Le secteur de la propreté est massivement investi par les femmes, à fortiori par les femmes racisées. Comment expliquer ce phénomène ?

« Il faut revenir à l’esclavage colonial où les femmes noires esclavagisées accomplissaient le travail de soin et de nettoyage des “blanches et blancs” et de leurs enfants. Elles les habillaient, les coiffaient, leur donnaient le bain, les soignaient, s’occupaient des enfants qu’elles allaitaient, nourrissaient. Souvent forcées de dormir au pied des lits soit des femmes, soit des enfants, elles devaient être à leur disposition jour et nuit. De très jeunes filles pouvaient être mises à ces postes. Les récits de maltraitance et de violence “gratuite” abondent.
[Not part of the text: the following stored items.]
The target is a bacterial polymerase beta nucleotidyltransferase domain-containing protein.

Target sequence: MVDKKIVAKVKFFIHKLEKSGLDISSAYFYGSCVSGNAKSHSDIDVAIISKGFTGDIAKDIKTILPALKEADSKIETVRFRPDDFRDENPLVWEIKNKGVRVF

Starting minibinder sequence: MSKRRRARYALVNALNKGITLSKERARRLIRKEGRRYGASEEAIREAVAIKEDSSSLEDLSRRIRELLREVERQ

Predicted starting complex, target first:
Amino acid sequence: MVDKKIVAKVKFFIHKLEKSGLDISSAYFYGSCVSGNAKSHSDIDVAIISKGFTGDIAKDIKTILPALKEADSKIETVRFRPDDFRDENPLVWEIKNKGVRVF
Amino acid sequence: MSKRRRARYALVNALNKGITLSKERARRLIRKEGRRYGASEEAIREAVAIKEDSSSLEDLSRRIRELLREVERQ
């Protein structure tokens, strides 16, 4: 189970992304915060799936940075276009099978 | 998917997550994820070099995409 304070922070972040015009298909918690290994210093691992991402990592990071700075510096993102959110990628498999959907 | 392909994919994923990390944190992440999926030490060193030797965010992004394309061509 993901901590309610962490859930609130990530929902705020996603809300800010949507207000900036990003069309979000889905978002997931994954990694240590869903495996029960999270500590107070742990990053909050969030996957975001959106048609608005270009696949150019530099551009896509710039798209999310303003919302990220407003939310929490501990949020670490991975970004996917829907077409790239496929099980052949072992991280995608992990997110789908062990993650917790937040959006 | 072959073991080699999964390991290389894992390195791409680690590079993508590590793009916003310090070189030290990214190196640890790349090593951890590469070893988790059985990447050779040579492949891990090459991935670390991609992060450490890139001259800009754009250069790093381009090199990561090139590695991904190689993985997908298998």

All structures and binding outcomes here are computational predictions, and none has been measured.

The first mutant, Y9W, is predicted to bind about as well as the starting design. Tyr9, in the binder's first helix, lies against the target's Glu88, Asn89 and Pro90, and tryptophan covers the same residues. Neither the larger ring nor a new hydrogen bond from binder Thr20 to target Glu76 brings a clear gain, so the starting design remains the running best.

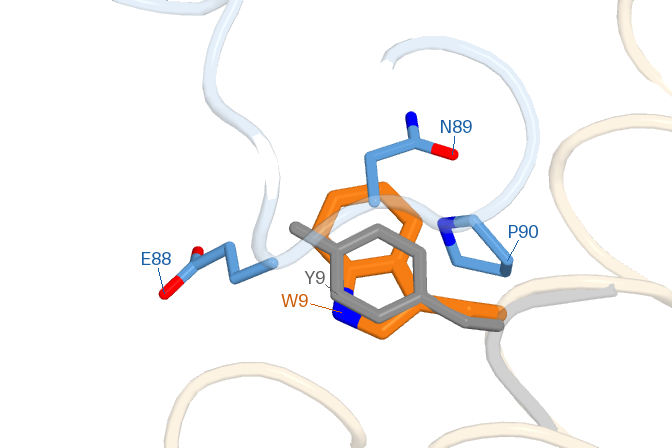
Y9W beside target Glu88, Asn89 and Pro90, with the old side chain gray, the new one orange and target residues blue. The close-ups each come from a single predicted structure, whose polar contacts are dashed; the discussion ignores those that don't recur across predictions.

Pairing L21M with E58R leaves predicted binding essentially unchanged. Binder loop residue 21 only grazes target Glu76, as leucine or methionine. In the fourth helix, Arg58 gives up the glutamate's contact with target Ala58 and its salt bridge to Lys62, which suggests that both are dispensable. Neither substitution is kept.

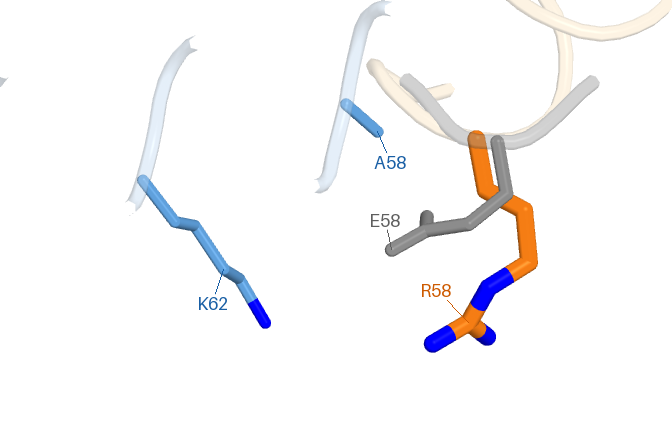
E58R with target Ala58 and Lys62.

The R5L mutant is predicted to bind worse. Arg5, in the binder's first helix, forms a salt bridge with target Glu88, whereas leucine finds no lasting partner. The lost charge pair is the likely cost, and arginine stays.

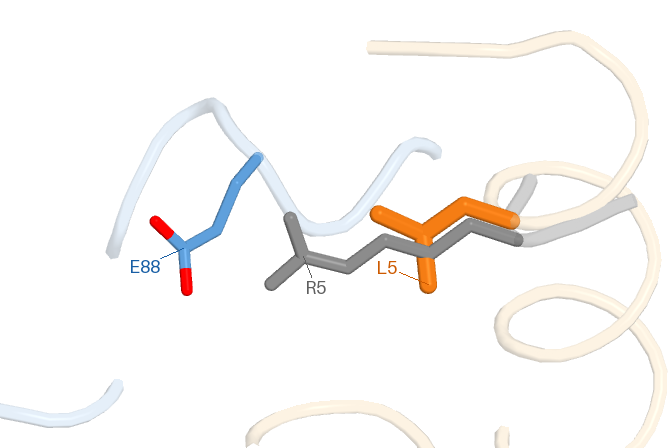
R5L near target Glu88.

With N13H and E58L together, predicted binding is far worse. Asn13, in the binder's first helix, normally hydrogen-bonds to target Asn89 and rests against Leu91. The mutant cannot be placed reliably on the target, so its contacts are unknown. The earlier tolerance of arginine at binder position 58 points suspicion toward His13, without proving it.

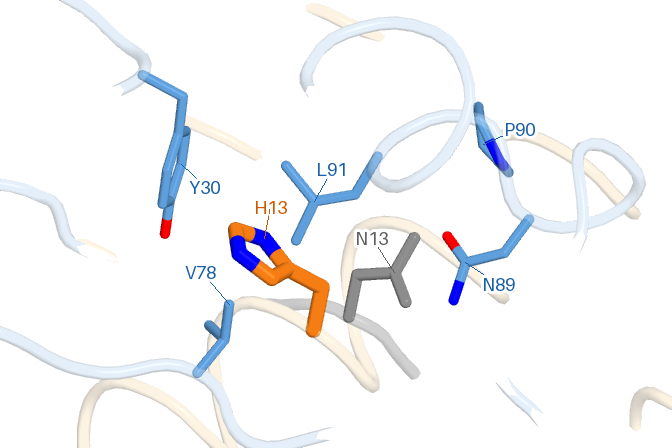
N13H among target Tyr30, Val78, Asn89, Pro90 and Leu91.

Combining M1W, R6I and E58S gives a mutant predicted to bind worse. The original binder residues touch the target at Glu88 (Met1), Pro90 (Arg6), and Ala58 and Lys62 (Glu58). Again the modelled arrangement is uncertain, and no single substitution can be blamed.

Nettoyer et prendre soin étaient considérés comme étant naturellement le travail de subalternes. Une bourgeoise, une propriétaire d’esclaves, ne s’abaissait pas à faire ces travaux. Ce travail, qui exigeait d’exprimer de l’affection, impliquait que la femme blanche accepte une proximité avec une femme racisée donc méprisée, et que la femme noire accepte cette même proximité avec une femme qui avait tous les droits sur elle.

Sous le régime colonial, ce sont encore des femmes racisées qui ont accompli ces travaux. Pendant qu’en France, les domestiques étaient des femmes de la campagne ou de familles désargentées, dans les colonies, ce furent des femmes racisées qui accomplissaient ces travaux, et les accomplissent toujours pour les « expats » français.

Dans les années 1960, alors que la classe moyenne française se développe, que les “bonnes” espagnoles ou portugaises se font plus rares et que les gouvernements français ont peur de la jeunesse des “outre-mer” dans le contexte de la première décolonisation, ils organisent la migration de jeunes femmes des Antilles, de La Réunion et de la Guyane, qui sont amenées en France par milliers soit pour devenir domestiques dans les maisons bourgeoises, soit pour occuper les postes subalternes dans les services publics, notamment pour les travaux de soin et de nettoyage.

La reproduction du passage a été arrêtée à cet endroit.